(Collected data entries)
== Segment start ==

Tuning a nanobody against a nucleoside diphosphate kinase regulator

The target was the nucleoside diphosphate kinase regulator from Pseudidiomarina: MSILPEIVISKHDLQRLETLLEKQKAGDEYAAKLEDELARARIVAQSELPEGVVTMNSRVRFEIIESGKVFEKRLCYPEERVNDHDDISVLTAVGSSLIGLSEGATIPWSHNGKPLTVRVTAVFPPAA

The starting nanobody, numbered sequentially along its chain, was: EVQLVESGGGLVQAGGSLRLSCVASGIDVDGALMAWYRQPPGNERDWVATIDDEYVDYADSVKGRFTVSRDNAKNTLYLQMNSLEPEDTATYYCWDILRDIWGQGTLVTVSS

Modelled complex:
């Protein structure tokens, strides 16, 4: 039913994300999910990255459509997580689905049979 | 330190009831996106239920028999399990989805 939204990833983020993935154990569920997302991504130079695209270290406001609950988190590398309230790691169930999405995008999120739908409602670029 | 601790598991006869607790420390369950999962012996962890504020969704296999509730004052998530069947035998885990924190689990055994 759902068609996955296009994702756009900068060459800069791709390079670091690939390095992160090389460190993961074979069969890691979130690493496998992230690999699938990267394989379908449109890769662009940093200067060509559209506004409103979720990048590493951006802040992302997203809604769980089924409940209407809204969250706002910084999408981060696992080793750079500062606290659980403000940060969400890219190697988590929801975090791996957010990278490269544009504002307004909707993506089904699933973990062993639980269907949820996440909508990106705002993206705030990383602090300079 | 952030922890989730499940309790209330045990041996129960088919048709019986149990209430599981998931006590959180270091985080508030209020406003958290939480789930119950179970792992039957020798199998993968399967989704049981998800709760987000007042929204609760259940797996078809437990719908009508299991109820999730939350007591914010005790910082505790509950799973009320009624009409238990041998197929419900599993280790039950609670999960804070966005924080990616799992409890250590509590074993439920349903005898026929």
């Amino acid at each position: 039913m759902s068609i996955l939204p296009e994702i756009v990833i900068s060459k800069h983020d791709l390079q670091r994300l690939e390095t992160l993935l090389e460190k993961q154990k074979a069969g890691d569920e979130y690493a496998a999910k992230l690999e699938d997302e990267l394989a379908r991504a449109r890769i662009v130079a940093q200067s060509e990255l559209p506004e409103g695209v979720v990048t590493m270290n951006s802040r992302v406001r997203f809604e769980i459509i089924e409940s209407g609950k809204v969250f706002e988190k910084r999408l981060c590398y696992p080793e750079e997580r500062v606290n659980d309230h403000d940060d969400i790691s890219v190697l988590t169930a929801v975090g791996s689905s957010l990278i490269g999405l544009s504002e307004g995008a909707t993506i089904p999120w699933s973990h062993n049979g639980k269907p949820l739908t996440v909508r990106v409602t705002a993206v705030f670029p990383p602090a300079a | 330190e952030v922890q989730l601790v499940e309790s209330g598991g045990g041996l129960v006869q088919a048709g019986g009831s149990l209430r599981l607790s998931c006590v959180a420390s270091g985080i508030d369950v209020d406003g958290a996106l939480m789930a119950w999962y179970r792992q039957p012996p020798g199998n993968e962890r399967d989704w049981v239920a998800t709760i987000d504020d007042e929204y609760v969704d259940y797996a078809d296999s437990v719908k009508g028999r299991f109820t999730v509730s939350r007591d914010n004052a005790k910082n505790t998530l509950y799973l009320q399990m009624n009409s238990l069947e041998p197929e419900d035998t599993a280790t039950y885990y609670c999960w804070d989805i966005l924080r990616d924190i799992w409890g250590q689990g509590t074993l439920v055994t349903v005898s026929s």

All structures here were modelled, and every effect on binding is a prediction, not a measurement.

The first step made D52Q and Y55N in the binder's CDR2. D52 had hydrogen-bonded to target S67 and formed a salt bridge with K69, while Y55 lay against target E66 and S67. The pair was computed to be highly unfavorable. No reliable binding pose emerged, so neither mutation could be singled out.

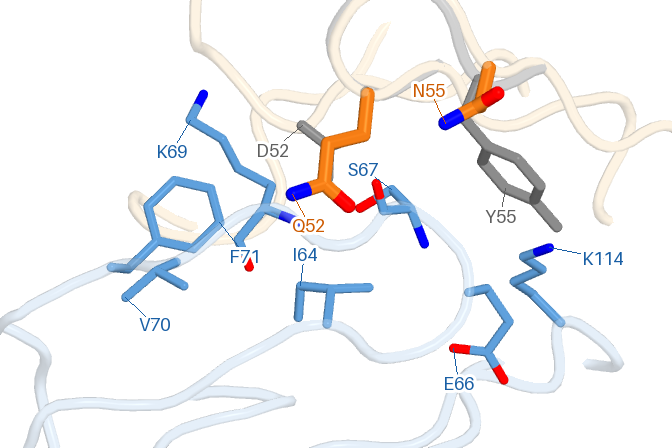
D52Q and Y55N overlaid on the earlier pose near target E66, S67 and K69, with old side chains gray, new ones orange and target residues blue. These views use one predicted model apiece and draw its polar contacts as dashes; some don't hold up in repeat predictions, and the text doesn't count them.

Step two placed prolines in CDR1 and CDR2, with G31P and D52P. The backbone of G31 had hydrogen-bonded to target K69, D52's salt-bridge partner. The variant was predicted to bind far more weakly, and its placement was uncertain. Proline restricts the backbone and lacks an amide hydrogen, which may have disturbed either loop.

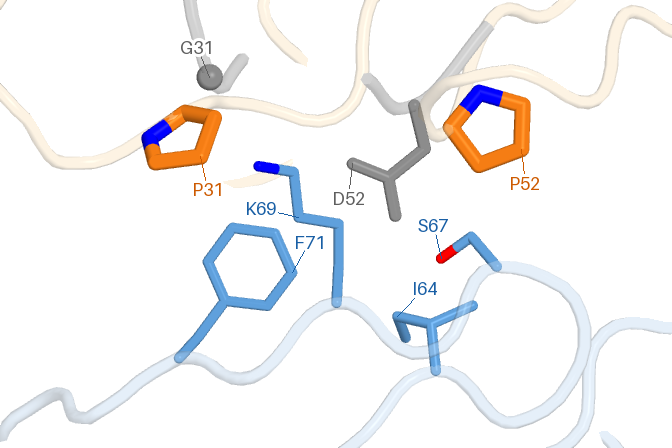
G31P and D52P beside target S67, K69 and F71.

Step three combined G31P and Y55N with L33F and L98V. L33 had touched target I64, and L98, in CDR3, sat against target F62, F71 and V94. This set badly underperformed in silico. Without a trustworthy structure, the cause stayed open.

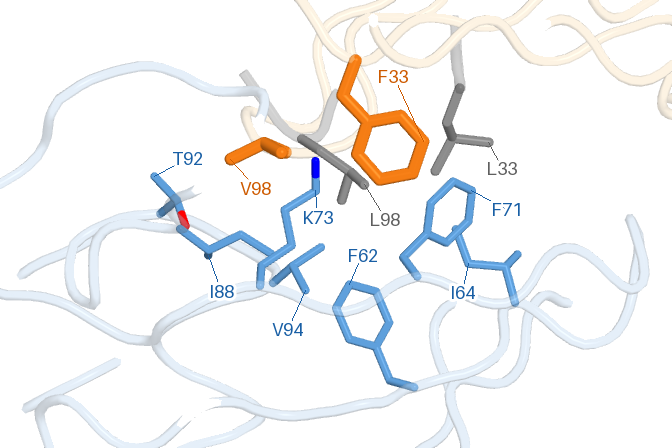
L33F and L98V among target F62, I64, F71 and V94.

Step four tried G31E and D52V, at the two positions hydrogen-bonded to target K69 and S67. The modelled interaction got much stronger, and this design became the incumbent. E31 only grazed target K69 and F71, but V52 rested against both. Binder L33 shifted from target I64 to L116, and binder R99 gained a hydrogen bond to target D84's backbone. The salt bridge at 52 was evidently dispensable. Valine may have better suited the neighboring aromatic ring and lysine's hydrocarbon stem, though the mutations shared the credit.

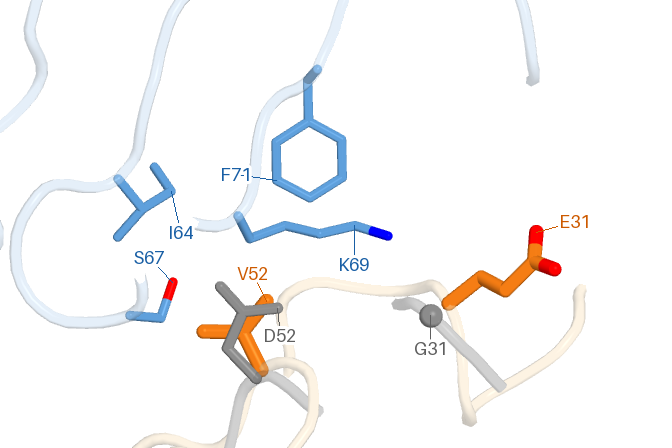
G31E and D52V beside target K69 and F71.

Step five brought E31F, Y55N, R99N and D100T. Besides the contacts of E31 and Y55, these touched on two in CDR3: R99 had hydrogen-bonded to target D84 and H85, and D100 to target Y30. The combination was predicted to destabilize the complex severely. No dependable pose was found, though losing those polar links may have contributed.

== Segment end ==

§ **ABOUT THIS TASK**
Return every line of the records in which the word "regulator" is found.

§ **YOUR RESPONSE**
Tuning a nanobody against a nucleoside diphosphate kinase regulator
The target was the nucleoside diphosphate kinase regulator from Pseudidiomarina: MSILPEIVISKHDLQRLETLLEKQKAGDEYAAKLEDELARARIVAQSELPEGVVTMNSRVRFEIIESGKVFEKRLCYPEERVNDHDDISVLTAVGSSLIGLSEGATIPWSHNGKPLTVRVTAVFPPAA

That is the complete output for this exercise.